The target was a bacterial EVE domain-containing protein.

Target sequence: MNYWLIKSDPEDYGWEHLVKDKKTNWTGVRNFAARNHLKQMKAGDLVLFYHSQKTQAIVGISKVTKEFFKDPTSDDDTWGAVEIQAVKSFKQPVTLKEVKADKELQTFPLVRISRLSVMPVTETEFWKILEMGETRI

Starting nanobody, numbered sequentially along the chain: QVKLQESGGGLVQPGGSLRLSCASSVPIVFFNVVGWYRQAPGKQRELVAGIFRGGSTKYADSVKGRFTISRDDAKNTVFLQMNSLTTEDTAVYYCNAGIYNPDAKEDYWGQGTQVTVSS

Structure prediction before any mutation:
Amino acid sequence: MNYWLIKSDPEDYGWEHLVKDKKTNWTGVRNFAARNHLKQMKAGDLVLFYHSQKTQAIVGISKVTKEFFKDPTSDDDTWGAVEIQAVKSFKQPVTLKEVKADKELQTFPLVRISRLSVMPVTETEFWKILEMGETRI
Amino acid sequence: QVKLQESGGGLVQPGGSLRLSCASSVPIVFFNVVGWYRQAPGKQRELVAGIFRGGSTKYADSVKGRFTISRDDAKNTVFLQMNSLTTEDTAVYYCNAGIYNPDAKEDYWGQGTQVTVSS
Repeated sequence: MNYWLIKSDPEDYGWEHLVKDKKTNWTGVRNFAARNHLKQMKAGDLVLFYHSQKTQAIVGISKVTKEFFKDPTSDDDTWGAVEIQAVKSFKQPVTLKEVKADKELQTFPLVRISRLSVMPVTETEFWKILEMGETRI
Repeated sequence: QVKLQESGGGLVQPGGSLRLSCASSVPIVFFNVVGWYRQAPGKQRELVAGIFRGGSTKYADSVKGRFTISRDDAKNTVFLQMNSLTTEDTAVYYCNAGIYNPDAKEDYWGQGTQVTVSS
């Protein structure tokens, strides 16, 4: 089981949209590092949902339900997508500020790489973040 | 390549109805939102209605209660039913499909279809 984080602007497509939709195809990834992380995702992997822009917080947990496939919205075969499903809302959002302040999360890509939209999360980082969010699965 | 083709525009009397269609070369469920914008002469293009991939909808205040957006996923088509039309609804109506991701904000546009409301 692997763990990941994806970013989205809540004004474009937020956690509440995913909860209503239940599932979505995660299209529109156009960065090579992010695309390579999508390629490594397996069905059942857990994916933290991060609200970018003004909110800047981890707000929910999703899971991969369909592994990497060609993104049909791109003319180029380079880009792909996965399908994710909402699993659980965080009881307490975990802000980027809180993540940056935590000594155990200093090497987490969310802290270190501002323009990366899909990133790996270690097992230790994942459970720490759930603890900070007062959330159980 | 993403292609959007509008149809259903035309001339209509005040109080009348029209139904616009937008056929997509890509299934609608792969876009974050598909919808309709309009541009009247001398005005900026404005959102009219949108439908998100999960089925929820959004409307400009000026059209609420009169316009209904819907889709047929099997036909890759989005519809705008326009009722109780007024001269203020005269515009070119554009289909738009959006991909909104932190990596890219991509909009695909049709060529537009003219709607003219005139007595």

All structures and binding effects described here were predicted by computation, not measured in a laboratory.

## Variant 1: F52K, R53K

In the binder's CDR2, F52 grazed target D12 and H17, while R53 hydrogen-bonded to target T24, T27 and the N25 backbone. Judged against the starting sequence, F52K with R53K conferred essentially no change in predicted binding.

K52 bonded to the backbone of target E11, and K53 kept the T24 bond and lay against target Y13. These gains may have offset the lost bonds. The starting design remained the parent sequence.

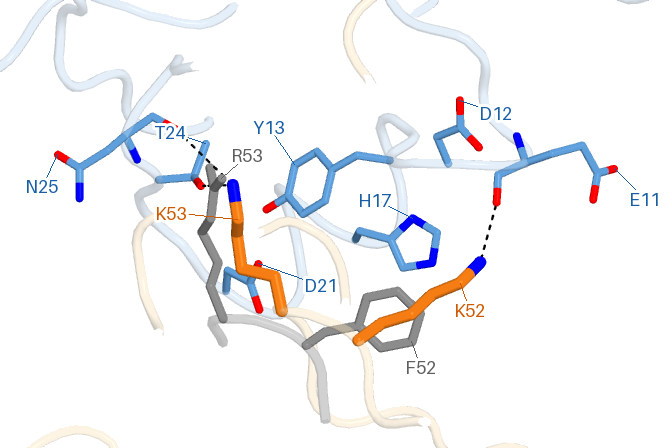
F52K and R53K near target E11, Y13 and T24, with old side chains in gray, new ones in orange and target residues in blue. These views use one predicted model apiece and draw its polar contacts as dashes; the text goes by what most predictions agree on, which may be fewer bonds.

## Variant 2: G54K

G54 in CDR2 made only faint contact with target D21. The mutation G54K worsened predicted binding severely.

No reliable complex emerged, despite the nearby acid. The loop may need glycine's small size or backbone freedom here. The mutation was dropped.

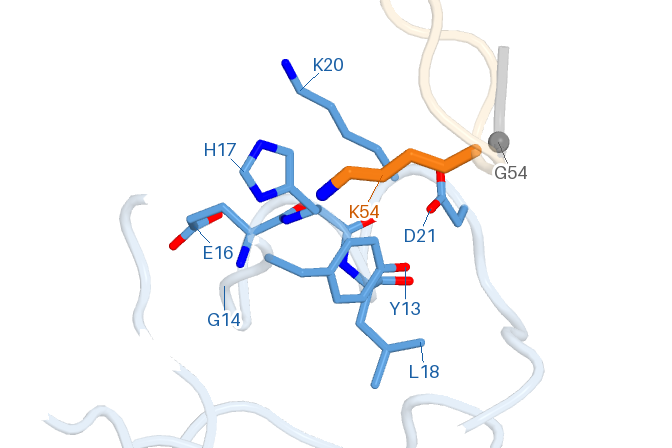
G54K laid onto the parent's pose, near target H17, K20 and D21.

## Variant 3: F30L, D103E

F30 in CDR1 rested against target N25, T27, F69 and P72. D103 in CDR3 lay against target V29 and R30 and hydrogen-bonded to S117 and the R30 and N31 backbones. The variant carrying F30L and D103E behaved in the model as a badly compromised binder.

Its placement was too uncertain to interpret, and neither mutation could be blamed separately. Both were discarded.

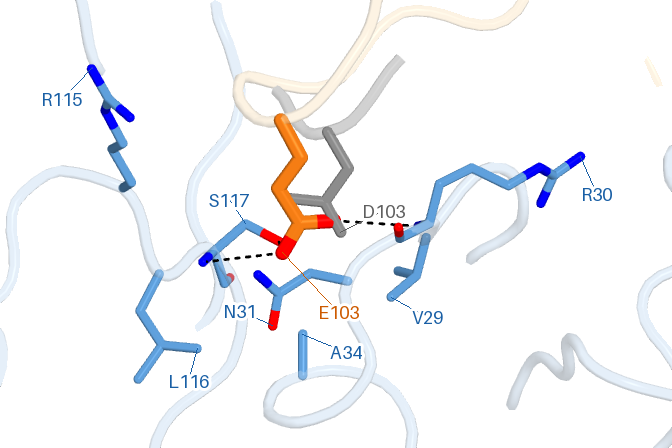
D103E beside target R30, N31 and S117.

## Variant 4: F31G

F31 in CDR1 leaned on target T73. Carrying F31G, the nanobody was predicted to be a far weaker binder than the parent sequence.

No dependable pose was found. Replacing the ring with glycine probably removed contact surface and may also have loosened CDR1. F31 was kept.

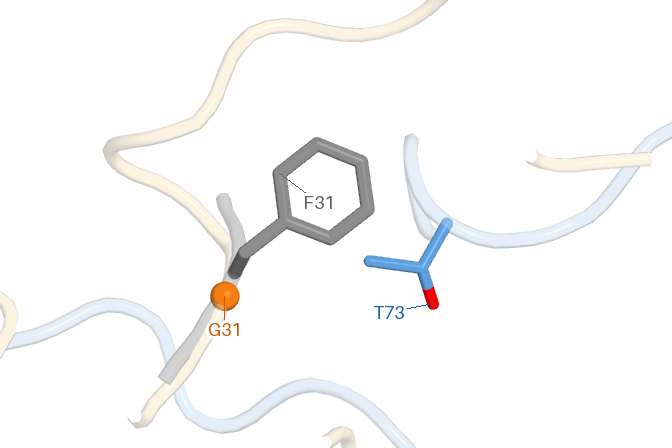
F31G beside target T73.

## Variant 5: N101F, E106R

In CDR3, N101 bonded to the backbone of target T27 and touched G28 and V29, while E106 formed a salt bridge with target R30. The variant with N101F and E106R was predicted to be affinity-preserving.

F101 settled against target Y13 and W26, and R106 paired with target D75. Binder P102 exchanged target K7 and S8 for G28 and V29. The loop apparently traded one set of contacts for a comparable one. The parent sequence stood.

_____

Exactly as they appear, please write out the lines from the opening of the listing above down to the line containing "Starting nanobody, numbered", with both end lines included.

The target was a bacterial EVE domain-containing protein.

Target sequence: MNYWLIKSDPEDYGWEHLVKDKKTNWTGVRNFAARNHLKQMKAGDLVLFYHSQKTQAIVGISKVTKEFFKDPTSDDDTWGAVEIQAVKSFKQPVTLKEVKADKELQTFPLVRISRLSVMPVTETEFWKILEMGETRI

Starting nanobody, numbered sequentially along the chain: QVKLQESGGGLVQPGGSLRLSCASSVPIVFFNVVGWYRQAPGKQRELVAGIFRGGSTKYADSVKGRFTISRDDAKNTVFLQMNSLTTEDTAVYYCNAGIYNPDAKEDYWGQGTQVTVSS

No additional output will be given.